▶ ACTIVITY
Repeat the entries exactly, and do not carry the pictures over.

▶ DATASET ENTRIES

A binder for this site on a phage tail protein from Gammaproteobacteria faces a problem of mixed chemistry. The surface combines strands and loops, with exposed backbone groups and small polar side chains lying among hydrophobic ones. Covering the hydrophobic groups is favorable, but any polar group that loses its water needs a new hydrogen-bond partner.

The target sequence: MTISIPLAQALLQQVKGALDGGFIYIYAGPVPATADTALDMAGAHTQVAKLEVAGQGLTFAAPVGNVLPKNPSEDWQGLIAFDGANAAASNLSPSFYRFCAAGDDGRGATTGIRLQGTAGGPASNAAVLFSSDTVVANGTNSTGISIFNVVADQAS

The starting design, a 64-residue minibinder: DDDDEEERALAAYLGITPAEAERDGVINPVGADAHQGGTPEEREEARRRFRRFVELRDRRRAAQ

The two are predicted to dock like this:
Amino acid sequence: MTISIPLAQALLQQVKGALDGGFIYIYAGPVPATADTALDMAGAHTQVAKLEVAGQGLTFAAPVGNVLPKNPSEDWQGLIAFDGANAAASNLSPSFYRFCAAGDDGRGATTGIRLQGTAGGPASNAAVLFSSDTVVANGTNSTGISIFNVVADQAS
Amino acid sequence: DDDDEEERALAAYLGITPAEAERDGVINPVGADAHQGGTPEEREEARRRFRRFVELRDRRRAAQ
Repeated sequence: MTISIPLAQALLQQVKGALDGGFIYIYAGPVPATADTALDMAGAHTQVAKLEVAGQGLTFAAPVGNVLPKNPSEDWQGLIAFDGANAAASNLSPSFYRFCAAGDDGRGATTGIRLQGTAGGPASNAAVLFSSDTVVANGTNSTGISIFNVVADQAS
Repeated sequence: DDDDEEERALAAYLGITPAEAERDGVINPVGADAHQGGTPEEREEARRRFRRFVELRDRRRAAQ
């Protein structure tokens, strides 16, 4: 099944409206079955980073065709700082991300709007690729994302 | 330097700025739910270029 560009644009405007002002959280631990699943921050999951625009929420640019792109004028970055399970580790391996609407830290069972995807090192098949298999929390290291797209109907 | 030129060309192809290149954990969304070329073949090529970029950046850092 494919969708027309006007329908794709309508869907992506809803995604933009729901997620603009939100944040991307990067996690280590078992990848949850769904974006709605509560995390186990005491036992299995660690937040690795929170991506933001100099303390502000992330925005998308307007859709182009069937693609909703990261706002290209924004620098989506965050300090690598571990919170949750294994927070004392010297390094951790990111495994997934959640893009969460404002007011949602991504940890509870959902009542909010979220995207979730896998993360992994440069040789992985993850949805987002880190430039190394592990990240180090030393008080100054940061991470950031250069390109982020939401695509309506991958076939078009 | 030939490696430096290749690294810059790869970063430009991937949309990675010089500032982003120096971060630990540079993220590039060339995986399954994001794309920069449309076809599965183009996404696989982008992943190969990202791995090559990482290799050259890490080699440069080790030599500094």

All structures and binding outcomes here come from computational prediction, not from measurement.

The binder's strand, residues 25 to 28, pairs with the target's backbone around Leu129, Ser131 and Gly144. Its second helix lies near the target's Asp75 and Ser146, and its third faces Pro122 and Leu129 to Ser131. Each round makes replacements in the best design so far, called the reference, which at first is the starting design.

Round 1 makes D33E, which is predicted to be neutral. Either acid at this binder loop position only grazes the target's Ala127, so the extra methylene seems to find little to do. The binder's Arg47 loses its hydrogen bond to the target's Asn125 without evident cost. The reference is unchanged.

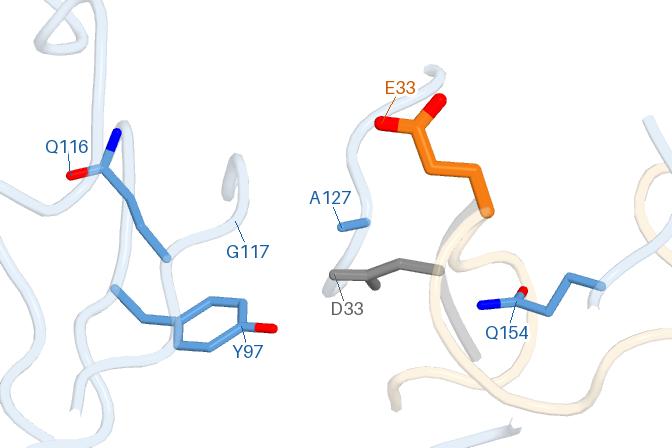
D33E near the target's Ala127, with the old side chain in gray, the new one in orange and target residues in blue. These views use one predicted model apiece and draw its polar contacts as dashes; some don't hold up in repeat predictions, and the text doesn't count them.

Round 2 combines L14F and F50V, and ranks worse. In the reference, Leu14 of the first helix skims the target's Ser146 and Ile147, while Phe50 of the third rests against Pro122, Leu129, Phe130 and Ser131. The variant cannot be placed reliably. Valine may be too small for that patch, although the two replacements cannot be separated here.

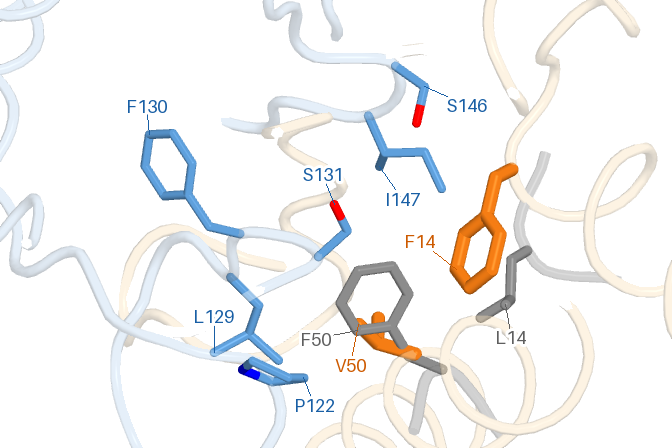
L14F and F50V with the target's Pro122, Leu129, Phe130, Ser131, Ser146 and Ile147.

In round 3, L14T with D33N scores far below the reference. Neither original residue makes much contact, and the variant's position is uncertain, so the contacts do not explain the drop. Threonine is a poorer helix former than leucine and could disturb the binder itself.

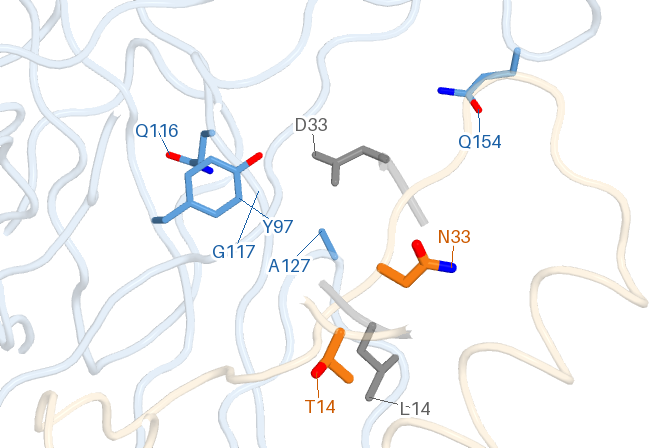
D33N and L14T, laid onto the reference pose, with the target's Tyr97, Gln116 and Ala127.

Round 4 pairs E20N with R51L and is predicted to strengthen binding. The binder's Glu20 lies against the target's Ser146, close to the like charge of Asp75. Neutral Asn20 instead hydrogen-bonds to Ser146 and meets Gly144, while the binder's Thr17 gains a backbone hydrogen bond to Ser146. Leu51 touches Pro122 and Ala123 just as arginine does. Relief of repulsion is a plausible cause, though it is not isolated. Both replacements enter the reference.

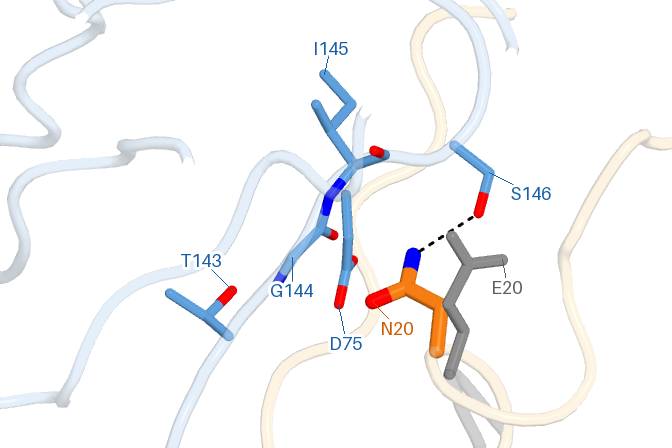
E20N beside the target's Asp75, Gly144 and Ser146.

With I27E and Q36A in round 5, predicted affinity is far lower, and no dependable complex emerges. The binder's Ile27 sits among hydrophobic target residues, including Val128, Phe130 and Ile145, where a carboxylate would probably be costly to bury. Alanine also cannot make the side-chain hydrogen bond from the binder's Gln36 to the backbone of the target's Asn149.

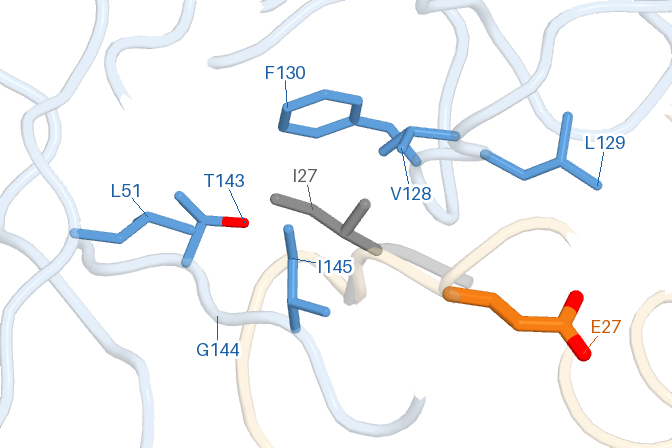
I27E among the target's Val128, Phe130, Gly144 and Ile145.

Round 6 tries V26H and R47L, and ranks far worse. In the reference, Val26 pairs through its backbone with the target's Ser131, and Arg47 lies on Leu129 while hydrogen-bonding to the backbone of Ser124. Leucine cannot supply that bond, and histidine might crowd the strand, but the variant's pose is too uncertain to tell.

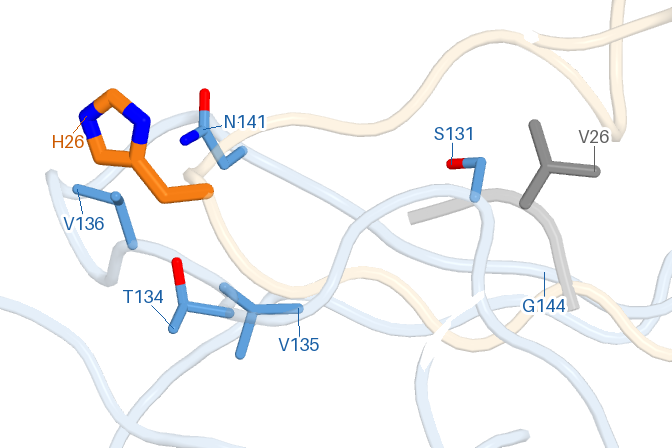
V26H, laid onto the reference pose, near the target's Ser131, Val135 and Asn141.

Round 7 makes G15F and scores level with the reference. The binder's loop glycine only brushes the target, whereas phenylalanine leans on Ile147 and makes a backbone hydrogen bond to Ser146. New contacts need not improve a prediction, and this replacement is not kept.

▶ RESPONSE
A binder for this site on a phage tail protein from Gammaproteobacteria faces a problem of mixed chemistry. The surface combines strands and loops, with exposed backbone groups and small polar side chains lying among hydrophobic ones. Covering the hydrophobic groups is favorable, but any polar group that loses its water needs a new hydrogen-bond partner.

The target sequence: MTISIPLAQALLQQVKGALDGGFIYIYAGPVPATADTALDMAGAHTQVAKLEVAGQGLTFAAPVGNVLPKNPSEDWQGLIAFDGANAAASNLSPSFYRFCAAGDDGRGATTGIRLQGTAGGPASNAAVLFSSDTVVANGTNSTGISIFNVVADQAS

The starting design, a 64-residue minibinder: DDDDEEERALAAYLGITPAEAERDGVINPVGADAHQGGTPEEREEARRRFRRFVELRDRRRAAQ

The two are predicted to dock like this:
Amino acid sequence: MTISIPLAQALLQQVKGALDGGFIYIYAGPVPATADTALDMAGAHTQVAKLEVAGQGLTFAAPVGNVLPKNPSEDWQGLIAFDGANAAASNLSPSFYRFCAAGDDGRGATTGIRLQGTAGGPASNAAVLFSSDTVVANGTNSTGISIFNVVADQAS
Amino acid sequence: DDDDEEERALAAYLGITPAEAERDGVINPVGADAHQGGTPEEREEARRRFRRFVELRDRRRAAQ
Repeated sequence: MTISIPLAQALLQQVKGALDGGFIYIYAGPVPATADTALDMAGAHTQVAKLEVAGQGLTFAAPVGNVLPKNPSEDWQGLIAFDGANAAASNLSPSFYRFCAAGDDGRGATTGIRLQGTAGGPASNAAVLFSSDTVVANGTNSTGISIFNVVADQAS
Repeated sequence: DDDDEEERALAAYLGITPAEAERDGVINPVGADAHQGGTPEEREEARRRFRRFVELRDRRRAAQ
């Protein structure tokens, strides 16, 4: 099944409206079955980073065709700082991300709007690729994302 | 330097700025739910270029 560009644009405007002002959280631990699943921050999951625009929420640019792109004028970055399970580790391996609407830290069972995807090192098949298999929390290291797209109907 | 030129060309192809290149954990969304070329073949090529970029950046850092 494919969708027309006007329908794709309508869907992506809803995604933009729901997620603009939100944040991307990067996690280590078992990848949850769904974006709605509560995390186990005491036992299995660690937040690795929170991506933001100099303390502000992330925005998308307007859709182009069937693609909703990261706002290209924004620098989506965050300090690598571990919170949750294994927070004392010297390094951790990111495994997934959640893009969460404002007011949602991504940890509870959902009542909010979220995207979730896998993360992994440069040789992985993850949805987002880190430039190394592990990240180090030393008080100054940061991470950031250069390109982020939401695509309506991958076939078009 | 030939490696430096290749690294810059790869970063430009991937949309990675010089500032982003120096971060630990540079993220590039060339995986399954994001794309920069449309076809599965183009996404696989982008992943190969990202791995090559990482290799050259890490080699440069080790030599500094």

All structures and binding outcomes here come from computational prediction, not from measurement.

The binder's strand, residues 25 to 28, pairs with the target's backbone around Leu129, Ser131 and Gly144. Its second helix lies near the target's Asp75 and Ser146, and its third faces Pro122 and Leu129 to Ser131. Each round makes replacements in the best design so far, called the reference, which at first is the starting design.

Round 1 makes D33E, which is predicted to be neutral. Either acid at this binder loop position only grazes the target's Ala127, so the extra methylene seems to find little to do. The binder's Arg47 loses its hydrogen bond to the target's Asn125 without evident cost. The reference is unchanged.

D33E near the target's Ala127, with the old side chain in gray, the new one in orange and target residues in blue. These views use one predicted model apiece and draw its polar contacts as dashes; some don't hold up in repeat predictions, and the text doesn't count them.

Round 2 combines L14F and F50V, and ranks worse. In the reference, Leu14 of the first helix skims the target's Ser146 and Ile147, while Phe50 of the third rests against Pro122, Leu129, Phe130 and Ser131. The variant cannot be placed reliably. Valine may be too small for that patch, although the two replacements cannot be separated here.

L14F and F50V with the target's Pro122, Leu129, Phe130, Ser131, Ser146 and Ile147.

In round 3, L14T with D33N scores far below the reference. Neither original residue makes much contact, and the variant's position is uncertain, so the contacts do not explain the drop. Threonine is a poorer helix former than leucine and could disturb the binder itself.

D33N and L14T, laid onto the reference pose, with the target's Tyr97, Gln116 and Ala127.

Round 4 pairs E20N with R51L and is predicted to strengthen binding. The binder's Glu20 lies against the target's Ser146, close to the like charge of Asp75. Neutral Asn20 instead hydrogen-bonds to Ser146 and meets Gly144, while the binder's Thr17 gains a backbone hydrogen bond to Ser146. Leu51 touches Pro122 and Ala123 just as arginine does. Relief of repulsion is a plausible cause, though it is not isolated. Both replacements enter the reference.

E20N beside the target's Asp75, Gly144 and Ser146.

With I27E and Q36A in round 5, predicted affinity is far lower, and no dependable complex emerges. The binder's Ile27 sits among hydrophobic target residues, including Val128, Phe130 and Ile145, where a carboxylate would probably be costly to bury. Alanine also cannot make the side-chain hydrogen bond from the binder's Gln36 to the backbone of the target's Asn149.

I27E among the target's Val128, Phe130, Gly144 and Ile145.

Round 6 tries V26H and R47L, and ranks far worse. In the reference, Val26 pairs through its backbone with the target's Ser131, and Arg47 lies on Leu129 while hydrogen-bonding to the backbone of Ser124. Leucine cannot supply that bond, and histidine might crowd the strand, but the variant's pose is too uncertain to tell.

V26H, laid onto the reference pose, near the target's Ser131, Val135 and Asn141.

Round 7 makes G15F and scores level with the reference. The binder's loop glycine only brushes the target, whereas phenylalanine leans on Ile147 and makes a backbone hydrogen bond to Ser146. New contacts need not improve a prediction, and this replacement is not kept.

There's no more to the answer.